Think of what happens when you try to force the south pole of one magnet to touch the south pole of another magnet. They try to repel each other. If the magnets are strong, it will take some force to make them touch, and if released quickly they will "fly" apart.
Well, that's what's happening when a generator is being synchronized out of phase, or out of synchronism. Only, the magnetic forces are much stronger (in relation to the amount of asynchronism)!
Is it the same as having a line to line fault?? Just like having a three phase system and each line is phase shifted 120 deg with others.
Someone correct my idea if I'm wrong.
If we are to synch manually, of course we have to do adjustments on the speed (considering the frequency only) to correct the phase angle. Using the the synchroscope as reference, does it have to be stable on the 12 o'clock position before closing? Also, can anyone explain to me how does the synchroscope work?
Thank you so much to anyone who will help me.
Blackstone, the answer is 180 deg. For Control List Technocrats, following is the proof I provided to another Forum about 6 years ago (almost to the day!):
Neglecting resistance components, then:
Ic = (Eg1*Eg2)/(Xg1+Xgt+Xg2), where, in per unit,
Ic = current flow at closure.
Eg1 = gen 1 generated (emf) voltage.
Eg2 = gen 2 generated (emf) voltage.
Xg1 = gen 1 reactance.
Xg2 = gen 2 reactance.
Xgt = system reactance of grid transformer and
OVH transmission line, if they exist.)
Xt = sum of above reactances.
Now, let theta equal the phase-angle between the two generators, so that,
Delta(E) = the vector sum of Eg1 and Eg2. Holding Eg1 at 0deg, and varying Eg2 from theta equals 0 to theta equals 180deg, yields the following relationship:
Delta(E) = Sqrt[(Eg1^2)+(Eg2^2) - 2*(Eg1)*(Eg2)*Cos(theta)]
Simplifying for the case where Eg1 and Eg2 magnitudes are equal, and using the trigonometric identity, the equation for Ic simplifies to:
Imax = 2*[|Eg1|*|Eg2|*Sin(theta/2)]/Xt, occurring when theta = 180deq.
Regards, Phil (firstname.lastname@example.org)
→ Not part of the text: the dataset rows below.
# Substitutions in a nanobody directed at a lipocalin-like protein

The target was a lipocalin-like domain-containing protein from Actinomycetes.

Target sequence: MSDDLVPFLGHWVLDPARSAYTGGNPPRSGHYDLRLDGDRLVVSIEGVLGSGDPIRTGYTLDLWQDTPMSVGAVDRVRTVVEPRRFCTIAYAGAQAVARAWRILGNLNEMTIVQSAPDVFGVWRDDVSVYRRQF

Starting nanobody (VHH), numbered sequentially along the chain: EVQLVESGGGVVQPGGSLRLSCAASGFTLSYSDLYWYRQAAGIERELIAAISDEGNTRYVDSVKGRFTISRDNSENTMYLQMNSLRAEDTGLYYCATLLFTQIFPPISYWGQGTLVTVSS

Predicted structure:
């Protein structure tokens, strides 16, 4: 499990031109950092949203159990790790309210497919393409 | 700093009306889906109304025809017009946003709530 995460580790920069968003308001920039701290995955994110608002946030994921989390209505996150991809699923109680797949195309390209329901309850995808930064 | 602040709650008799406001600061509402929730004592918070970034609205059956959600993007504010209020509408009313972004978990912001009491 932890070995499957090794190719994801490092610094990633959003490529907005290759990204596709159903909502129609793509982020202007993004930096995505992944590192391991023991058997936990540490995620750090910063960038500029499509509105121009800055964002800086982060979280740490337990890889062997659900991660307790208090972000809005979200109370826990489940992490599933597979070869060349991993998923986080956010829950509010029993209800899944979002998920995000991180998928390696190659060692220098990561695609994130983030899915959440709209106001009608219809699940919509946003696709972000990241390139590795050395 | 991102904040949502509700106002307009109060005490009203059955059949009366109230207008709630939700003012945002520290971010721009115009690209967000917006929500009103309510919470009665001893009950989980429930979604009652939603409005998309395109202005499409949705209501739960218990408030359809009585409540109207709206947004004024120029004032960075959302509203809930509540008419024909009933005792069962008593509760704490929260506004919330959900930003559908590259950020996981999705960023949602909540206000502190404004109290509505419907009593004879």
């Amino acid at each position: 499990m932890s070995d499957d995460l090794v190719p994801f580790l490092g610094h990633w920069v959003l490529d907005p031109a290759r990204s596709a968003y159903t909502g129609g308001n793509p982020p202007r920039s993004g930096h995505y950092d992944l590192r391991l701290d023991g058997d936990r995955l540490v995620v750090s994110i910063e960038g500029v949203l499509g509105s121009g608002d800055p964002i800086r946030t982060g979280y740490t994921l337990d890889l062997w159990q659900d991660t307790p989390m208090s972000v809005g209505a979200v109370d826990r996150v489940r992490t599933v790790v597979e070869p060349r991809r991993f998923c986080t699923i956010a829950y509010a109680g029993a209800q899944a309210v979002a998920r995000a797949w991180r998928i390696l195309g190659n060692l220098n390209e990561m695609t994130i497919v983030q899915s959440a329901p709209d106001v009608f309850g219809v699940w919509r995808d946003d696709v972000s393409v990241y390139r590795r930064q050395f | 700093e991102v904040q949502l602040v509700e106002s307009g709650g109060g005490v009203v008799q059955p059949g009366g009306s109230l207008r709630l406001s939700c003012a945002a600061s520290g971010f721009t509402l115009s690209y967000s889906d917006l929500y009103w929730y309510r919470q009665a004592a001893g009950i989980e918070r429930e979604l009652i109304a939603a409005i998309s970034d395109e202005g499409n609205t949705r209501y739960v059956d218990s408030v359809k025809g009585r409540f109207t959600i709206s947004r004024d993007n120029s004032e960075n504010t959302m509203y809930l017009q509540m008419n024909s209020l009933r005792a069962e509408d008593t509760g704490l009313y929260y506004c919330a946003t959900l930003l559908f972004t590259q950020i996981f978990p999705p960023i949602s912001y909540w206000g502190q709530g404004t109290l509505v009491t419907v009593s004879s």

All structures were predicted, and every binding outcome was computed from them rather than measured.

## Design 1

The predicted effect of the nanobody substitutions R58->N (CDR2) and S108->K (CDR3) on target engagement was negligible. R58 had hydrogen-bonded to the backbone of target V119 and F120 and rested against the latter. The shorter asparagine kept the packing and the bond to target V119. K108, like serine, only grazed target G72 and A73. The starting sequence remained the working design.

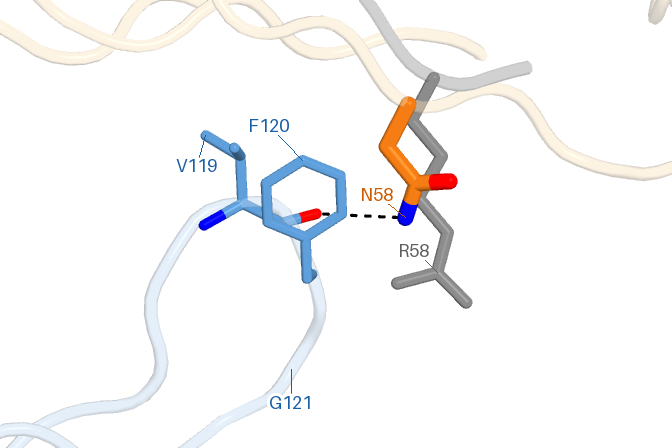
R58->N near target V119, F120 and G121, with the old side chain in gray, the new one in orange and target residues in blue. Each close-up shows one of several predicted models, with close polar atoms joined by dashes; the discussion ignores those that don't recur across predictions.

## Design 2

Synchroscope consists of stator and rotor with single winding wounded on each. the two ends of rotor winding is connected with any two phases of incoming alternator through PT as reference. also two ends of stator winding is connected with bus voltage through PT as reference.
When u use Synchroscope method, it acts as an induction motor which means rotor will rotate by induction principle. If the incoming alternator's frequency is higher than the bus frequency, rotor will rotate in clockwise. meanwhile if the incoming alternator's frequency is lower than the bus, the rotor will rotate in anticlockwise. When the roto's needle will come in 12'O clock position (neither clockwise nor anticlockwise), u need to close the breaker (switch) of incoming alternators immediately. before closing the breaker, pls ensure that u would have matched the voltages.
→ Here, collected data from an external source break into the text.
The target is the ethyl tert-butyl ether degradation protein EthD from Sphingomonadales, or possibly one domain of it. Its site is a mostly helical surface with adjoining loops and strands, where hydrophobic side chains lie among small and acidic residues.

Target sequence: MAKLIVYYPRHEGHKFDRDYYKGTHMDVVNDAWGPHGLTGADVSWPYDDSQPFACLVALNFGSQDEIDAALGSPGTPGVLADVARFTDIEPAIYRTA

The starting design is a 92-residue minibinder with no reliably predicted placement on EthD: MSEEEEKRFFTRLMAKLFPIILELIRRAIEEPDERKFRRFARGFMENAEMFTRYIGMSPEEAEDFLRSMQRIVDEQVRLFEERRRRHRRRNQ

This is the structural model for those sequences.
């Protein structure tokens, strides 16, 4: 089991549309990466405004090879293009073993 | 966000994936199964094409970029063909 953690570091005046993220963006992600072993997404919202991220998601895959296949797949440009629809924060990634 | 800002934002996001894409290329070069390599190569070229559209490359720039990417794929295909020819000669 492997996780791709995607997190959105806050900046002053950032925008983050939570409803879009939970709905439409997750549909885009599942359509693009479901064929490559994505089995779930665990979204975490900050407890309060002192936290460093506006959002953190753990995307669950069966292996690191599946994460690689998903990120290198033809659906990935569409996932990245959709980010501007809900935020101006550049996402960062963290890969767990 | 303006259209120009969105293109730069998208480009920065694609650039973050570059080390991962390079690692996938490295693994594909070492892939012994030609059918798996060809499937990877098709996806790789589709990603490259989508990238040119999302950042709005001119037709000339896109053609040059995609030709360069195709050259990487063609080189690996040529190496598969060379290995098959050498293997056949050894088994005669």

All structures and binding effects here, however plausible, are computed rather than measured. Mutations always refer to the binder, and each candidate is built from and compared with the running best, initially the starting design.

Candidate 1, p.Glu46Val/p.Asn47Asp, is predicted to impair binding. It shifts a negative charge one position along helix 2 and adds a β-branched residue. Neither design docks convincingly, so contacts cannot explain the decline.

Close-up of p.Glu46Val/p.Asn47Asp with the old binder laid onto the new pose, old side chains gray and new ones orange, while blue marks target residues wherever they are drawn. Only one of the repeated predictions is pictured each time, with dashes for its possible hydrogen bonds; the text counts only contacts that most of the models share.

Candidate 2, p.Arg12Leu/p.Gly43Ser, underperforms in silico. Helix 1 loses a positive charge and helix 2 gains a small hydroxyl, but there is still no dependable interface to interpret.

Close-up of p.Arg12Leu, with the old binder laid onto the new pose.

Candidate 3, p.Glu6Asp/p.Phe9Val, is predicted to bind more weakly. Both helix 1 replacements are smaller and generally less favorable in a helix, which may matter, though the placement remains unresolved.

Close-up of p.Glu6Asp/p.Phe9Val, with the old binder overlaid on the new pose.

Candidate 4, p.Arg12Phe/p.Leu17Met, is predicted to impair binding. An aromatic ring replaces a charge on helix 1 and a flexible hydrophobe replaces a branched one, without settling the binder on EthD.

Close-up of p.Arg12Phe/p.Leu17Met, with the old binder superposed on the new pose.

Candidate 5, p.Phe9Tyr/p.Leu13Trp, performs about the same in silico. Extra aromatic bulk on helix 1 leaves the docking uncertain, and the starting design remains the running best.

I have been around a generator that was synched about 30 degrees out of phase. There was a very loud bang. The deck shook. The operators in the engine room were scared. Not good.
Fortunately the system was robust and no damage was done. There is no doubt that it is possible to really break things if the generator is synched even further out of phase.